WHEN YOUTH MEETS YOUTH
Three quarters of an hour later Ted
was seated on a log, near a small rustic bridge, beneath
which flowed a limpid, gurgling stream. On a log
beside him sat a girl of perhaps eighteen years, exceedingly
handsome with the flaming kind of beauty like a poppy’s,
striking to the eye, shallow-petaled. She was
vividly effective against the background of deep green
spruces and white birch in her bright pink dress and
large drooping black hat. Her coloring was brilliant,
her lips full, scarlet, ripely sensuous. Beneath
her straight black brows her sparkling, black eyes
gleamed with restless eagerness. An ugly, jagged,
still fresh wound showed beneath a carefully curled
fringe of hair on her forehead.
“I don’t like meeting
you this way,” Ted was saying. “Are
you sure your grandfather would have cut up rough
if I had come to the house and called properly?”
“You betcher,” said his
companion promptly. “You don’t know
grandpa. He’s death on young men.
He won’t let one come within a mile of me if
he can help it. He’d throw a fit if he
knew I was here with you now. We should worry.

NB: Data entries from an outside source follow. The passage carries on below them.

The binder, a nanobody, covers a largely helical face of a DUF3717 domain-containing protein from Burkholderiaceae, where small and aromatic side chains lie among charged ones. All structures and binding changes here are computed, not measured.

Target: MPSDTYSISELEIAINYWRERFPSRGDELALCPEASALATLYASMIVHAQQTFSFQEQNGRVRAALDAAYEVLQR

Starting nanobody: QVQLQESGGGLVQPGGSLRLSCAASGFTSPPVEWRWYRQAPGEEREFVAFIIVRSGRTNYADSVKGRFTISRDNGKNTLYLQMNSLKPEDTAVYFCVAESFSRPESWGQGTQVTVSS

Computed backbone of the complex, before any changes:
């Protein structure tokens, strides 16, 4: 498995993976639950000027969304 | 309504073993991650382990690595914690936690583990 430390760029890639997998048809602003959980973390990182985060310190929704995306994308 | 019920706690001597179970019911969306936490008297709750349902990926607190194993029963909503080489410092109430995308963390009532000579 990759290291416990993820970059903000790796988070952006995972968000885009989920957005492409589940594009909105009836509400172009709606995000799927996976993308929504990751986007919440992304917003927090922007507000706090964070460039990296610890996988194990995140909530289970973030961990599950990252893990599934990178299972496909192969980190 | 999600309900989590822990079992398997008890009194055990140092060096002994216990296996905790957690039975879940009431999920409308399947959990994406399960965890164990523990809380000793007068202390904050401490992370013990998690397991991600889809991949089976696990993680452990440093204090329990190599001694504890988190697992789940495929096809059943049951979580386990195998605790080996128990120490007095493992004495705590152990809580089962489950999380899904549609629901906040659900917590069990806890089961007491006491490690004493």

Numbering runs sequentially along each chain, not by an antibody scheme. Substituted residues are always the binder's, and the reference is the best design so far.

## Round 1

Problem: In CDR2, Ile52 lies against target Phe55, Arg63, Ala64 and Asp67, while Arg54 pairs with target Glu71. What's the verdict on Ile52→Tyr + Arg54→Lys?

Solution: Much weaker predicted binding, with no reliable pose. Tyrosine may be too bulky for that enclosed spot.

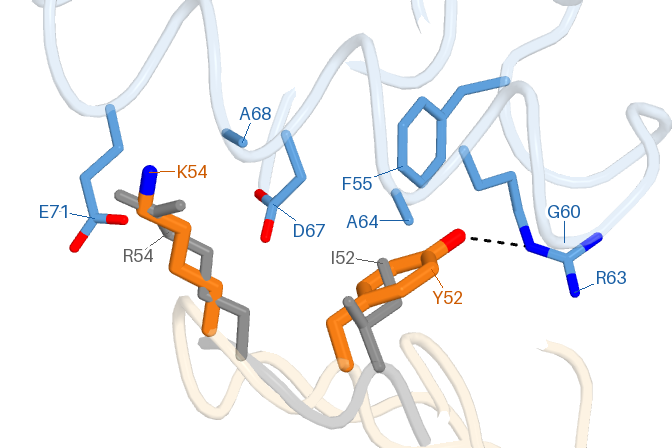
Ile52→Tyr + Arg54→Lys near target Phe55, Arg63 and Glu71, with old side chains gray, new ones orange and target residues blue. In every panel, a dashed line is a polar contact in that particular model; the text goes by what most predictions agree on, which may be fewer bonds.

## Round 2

What he don’t know won’t hurt him,”
she concluded with a toss of her head. Then,
as Ted looked dubious, she added, “You just leave
grandpa to me. If you had had your way you would
have spilled the beans by telephoning me this morning
at the wrong time. See how much better I fixed
it. I told him a piece of wood flew up and hit
me when I was chopping kindling before breakfast and
that my head ached so I didn’t feel like going
to church. Then the minute he was out of the yard
I ran to the ’phone and got you at the hotel.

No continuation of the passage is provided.